Le reste du terrain est conventionnel, c’est-à-dire exploité avec des intrants chimiques. Personne ne pouvait nous dire de combien d’hectares il s’agissait, environ 400. Ici, on brûle les champs pour préparer les terres; c’est une méthode simple dans cette contrée de toute façon extrêmement sèche. Aucun insecte ni aucun brin d’herbe n’y résiste. Un spectacle effrayant: à perte de vue, des terres brûlées, des milliers d’hectares.
Le soir, deux familles de Burgos qui étaient déjà là en été durant deux mois sont venues nous rejoindre. Une des familles a été victime des expulsions «desahucios» tous azimuts et l’autre est engagée dans son combat. Des personnes incroyablement engagées et courageuses qui ont apporté de l’air frais dans la maison. Le soir, nous avons dressé une grande table et banqueté avec quinze convives de la République. La manière dont il nous a été possible de communiquer dans tout ce charivari reste pour moi un mystère. Après le repas, nous avons disposé les chaises en cercle et chacun, chaque groupe respectif, a présenté sa ou ses luttes. C’était la première fois que je faisais l’expérience d’une discussion de trois heures sans interruption en Andalousie.
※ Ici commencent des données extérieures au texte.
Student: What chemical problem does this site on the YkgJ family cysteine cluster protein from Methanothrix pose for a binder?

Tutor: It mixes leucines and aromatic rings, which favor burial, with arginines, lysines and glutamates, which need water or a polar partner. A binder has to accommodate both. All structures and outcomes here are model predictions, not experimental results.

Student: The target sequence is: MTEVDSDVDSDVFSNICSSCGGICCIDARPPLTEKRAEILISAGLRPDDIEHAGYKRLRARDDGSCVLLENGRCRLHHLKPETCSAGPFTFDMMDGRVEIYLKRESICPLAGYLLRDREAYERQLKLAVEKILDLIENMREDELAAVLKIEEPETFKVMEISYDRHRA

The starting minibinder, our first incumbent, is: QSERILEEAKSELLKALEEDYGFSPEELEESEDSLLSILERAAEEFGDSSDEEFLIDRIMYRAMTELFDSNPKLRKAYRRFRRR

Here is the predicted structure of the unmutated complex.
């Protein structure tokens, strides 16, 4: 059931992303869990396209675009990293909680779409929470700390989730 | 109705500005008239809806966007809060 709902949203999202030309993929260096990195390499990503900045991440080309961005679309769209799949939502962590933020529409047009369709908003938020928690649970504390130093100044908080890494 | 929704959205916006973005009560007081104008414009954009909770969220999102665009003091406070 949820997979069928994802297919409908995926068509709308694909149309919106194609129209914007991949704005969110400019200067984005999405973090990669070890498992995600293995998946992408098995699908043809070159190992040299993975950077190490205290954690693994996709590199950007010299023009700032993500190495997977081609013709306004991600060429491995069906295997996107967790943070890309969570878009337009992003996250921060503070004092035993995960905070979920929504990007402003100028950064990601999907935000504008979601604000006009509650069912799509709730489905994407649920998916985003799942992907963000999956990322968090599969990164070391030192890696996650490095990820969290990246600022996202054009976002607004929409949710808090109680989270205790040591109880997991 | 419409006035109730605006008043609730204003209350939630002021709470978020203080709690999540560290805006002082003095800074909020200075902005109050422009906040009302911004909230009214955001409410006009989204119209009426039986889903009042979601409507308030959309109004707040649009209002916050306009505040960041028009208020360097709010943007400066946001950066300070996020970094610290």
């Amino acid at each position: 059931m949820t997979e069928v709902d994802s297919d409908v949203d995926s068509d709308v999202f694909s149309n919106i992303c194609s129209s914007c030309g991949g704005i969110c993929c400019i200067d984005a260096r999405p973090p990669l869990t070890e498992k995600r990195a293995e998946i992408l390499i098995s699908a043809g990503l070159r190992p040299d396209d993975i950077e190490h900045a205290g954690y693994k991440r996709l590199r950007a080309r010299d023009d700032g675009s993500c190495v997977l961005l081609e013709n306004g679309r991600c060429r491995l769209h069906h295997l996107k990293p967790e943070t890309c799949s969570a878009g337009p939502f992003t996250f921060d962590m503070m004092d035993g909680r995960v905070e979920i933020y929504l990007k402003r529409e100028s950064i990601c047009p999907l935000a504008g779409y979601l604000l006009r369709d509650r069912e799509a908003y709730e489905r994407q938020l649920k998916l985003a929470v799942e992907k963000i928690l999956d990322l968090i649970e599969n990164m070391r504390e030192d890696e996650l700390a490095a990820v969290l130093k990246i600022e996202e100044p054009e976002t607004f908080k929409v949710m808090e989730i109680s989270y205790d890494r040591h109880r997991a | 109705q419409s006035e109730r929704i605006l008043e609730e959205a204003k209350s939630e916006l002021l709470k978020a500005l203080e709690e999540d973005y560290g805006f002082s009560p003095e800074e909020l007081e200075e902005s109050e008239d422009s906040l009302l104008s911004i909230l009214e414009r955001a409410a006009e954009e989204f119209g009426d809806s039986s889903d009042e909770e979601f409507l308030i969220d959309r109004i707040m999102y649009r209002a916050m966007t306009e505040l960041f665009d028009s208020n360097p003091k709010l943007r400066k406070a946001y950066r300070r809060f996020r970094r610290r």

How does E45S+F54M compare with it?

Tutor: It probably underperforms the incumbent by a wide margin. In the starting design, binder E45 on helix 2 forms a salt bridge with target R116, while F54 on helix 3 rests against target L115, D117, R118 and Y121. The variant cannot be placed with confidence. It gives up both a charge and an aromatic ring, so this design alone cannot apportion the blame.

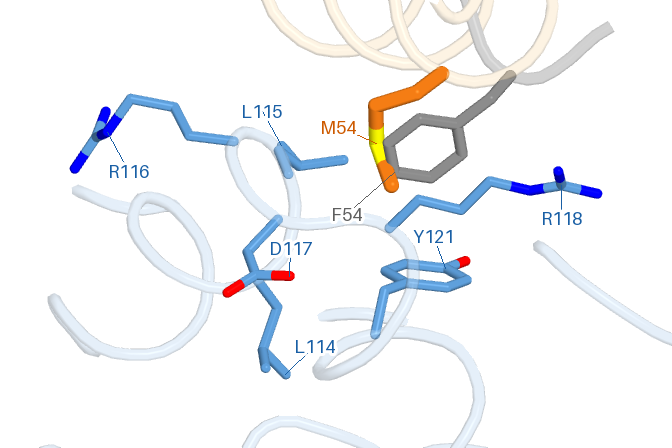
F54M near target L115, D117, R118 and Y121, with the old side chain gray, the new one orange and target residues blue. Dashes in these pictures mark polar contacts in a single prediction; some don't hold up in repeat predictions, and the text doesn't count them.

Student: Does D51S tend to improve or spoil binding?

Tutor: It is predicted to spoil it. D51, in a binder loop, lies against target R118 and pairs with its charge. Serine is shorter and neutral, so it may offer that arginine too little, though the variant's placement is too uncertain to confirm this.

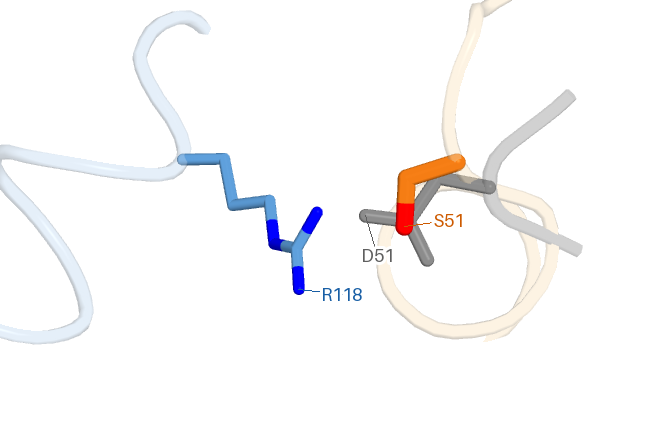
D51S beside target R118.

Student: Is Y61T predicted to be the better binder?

C’est passionnant et beau de voir des gens ne pas se laisser décourager, malgré cette misère, rester droits et résister. Ils ont raconté les effets de la loi dite ley mordaza (la loi du bâillon) adoptée en été 2015. Cela avait été comme l’enterrement du droit démocratique fondamental à la participation telle la liberté d’association, de manifestation et d’expression. Maintenant tout ce qui n’est pas annoncé à l’avance est pénalisé, comme par exemple les actions de protestation spontanées. Cela peut aller jusqu’à 600.000 euros d’amende. Ce qui avant était du ressort du droit pénal est à présent considéré comme un délit, c’est-à-dire réprimé administrativement. Cela vient du fait que les quelques 500 procédures engagées, depuis le début du mouvement «15M 2011»*, contre des personnes interpellées pour troubles à l’ordre public, se sont soldées par l’acquittement. Un développement identique à celui qui se déroule en Italie pour mettre à genoux le mouvement NOTAV à coups d’amendes colossales. Une autre mesure qui vient d’être prise, presque incroyable, facilite l’expulsion accélérée de personnes qui, venant du Maroc, ont franchi la frontière avec l’Espagne par les enclaves de Melilla et Ceuta, de manière illégale. Ces expulsions ont été légalisées malgré les protestations véhémentes de juristes parce qu’elles sont anticonstitutionnelles et qu’elles sont en infraction avec les accords internationaux.
Les occupations de terres restent une exception en Europe et, même s’il y a lieu de critiquer quelques points à Somonte, ce projet est à soutenir absolument parmi les thèmes internationaux.